## Items from a dataset
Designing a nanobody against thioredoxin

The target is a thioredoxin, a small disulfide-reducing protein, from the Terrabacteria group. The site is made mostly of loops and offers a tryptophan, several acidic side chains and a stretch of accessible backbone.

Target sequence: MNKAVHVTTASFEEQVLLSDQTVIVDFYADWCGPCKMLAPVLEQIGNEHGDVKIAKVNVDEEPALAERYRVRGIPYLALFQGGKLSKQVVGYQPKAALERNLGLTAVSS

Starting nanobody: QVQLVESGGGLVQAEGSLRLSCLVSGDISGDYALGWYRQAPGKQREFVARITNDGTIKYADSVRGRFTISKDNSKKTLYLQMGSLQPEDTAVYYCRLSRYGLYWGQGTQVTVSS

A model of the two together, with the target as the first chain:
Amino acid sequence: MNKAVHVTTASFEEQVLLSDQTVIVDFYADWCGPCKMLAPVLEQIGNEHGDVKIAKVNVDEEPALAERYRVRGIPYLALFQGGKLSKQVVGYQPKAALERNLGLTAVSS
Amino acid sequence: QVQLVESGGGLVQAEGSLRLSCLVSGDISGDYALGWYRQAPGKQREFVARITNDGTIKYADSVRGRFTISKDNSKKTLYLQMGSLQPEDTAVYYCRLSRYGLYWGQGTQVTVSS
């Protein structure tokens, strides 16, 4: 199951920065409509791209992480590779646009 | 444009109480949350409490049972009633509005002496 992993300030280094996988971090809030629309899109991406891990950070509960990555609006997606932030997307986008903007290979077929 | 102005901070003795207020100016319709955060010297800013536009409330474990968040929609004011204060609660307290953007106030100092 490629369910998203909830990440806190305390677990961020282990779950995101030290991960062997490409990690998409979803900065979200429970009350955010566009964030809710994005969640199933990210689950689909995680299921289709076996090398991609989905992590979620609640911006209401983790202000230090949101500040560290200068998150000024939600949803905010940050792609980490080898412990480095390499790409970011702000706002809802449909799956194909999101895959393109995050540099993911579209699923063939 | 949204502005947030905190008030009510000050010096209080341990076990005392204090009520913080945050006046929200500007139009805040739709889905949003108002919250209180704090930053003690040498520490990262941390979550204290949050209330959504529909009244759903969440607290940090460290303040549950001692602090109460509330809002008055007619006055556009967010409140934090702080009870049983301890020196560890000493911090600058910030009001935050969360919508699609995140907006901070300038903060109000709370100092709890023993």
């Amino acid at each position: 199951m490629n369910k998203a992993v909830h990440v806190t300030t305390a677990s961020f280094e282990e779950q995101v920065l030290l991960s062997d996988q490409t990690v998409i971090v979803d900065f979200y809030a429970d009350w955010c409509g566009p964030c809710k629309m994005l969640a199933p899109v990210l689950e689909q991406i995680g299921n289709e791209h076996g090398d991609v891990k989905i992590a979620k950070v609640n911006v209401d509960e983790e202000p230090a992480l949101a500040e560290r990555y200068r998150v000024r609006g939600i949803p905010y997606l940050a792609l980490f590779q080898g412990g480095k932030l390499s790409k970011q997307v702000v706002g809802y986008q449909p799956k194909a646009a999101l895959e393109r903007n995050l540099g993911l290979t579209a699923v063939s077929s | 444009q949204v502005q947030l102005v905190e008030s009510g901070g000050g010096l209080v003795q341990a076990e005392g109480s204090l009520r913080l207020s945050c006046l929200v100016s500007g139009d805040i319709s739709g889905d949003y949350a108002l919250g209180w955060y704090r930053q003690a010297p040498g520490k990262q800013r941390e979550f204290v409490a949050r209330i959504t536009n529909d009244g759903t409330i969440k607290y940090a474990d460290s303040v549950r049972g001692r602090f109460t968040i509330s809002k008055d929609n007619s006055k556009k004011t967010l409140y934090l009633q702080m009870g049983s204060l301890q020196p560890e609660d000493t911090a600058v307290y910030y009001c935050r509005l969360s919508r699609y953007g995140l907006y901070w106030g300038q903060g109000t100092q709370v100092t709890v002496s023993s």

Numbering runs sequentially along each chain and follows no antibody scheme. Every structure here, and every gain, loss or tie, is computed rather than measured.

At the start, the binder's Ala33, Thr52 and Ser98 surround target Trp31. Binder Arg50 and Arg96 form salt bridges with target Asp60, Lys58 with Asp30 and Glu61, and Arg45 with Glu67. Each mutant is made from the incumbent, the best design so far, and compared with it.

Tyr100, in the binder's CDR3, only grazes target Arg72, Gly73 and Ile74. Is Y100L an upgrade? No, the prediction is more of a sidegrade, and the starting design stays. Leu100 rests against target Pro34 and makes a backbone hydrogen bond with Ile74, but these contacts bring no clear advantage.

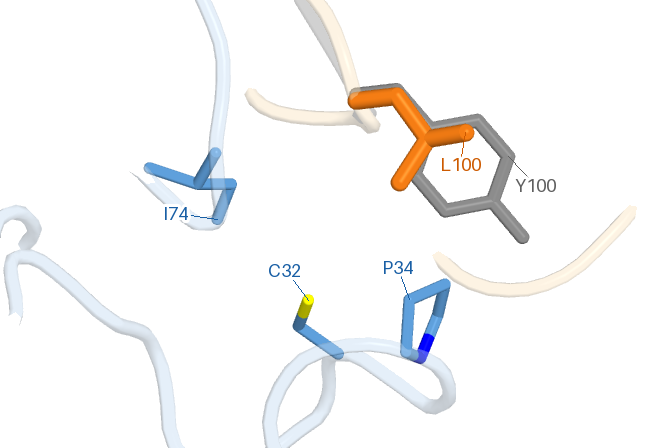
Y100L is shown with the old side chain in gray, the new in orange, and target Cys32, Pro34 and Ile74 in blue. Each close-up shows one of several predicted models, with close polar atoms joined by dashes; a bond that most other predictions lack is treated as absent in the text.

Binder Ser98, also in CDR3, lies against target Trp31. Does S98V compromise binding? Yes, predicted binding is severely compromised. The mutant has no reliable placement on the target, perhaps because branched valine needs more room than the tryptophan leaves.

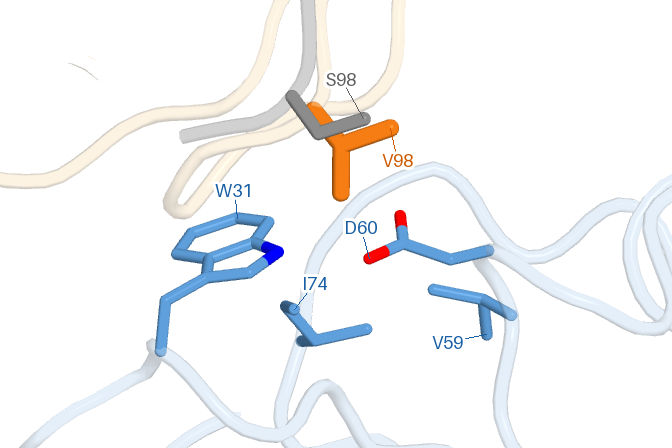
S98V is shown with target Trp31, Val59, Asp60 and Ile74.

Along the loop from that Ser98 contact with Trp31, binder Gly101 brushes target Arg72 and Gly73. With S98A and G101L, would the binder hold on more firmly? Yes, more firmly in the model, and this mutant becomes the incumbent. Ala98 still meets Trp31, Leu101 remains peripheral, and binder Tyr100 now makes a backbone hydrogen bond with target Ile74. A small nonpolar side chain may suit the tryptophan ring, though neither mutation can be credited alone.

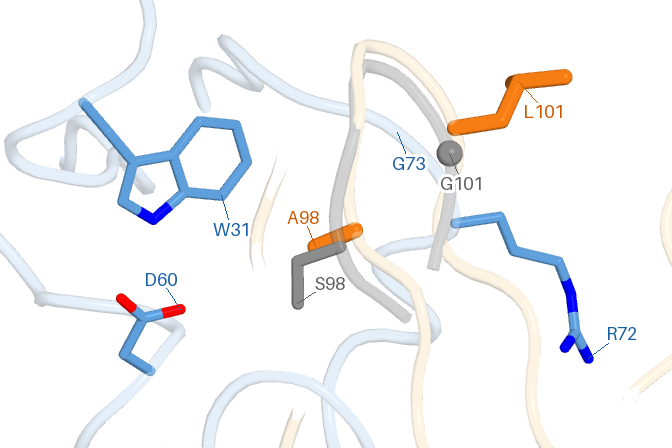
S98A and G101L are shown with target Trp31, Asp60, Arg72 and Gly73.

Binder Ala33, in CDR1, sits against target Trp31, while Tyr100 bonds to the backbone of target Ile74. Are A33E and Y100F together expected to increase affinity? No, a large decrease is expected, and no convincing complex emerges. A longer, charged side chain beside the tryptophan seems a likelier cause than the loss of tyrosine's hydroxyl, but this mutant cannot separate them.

## Your task
The lines from the start of the entries above through the line containing "A model of the" are the ones to return, please; copy them exactly and include both ends.

## Solution
Designing a nanobody against thioredoxin

The target is a thioredoxin, a small disulfide-reducing protein, from the Terrabacteria group. The site is made mostly of loops and offers a tryptophan, several acidic side chains and a stretch of accessible backbone.

Target sequence: MNKAVHVTTASFEEQVLLSDQTVIVDFYADWCGPCKMLAPVLEQIGNEHGDVKIAKVNVDEEPALAERYRVRGIPYLALFQGGKLSKQVVGYQPKAALERNLGLTAVSS

Starting nanobody: QVQLVESGGGLVQAEGSLRLSCLVSGDISGDYALGWYRQAPGKQREFVARITNDGTIKYADSVRGRFTISKDNSKKTLYLQMGSLQPEDTAVYYCRLSRYGLYWGQGTQVTVSS

A model of the two together, with the target as the first chain:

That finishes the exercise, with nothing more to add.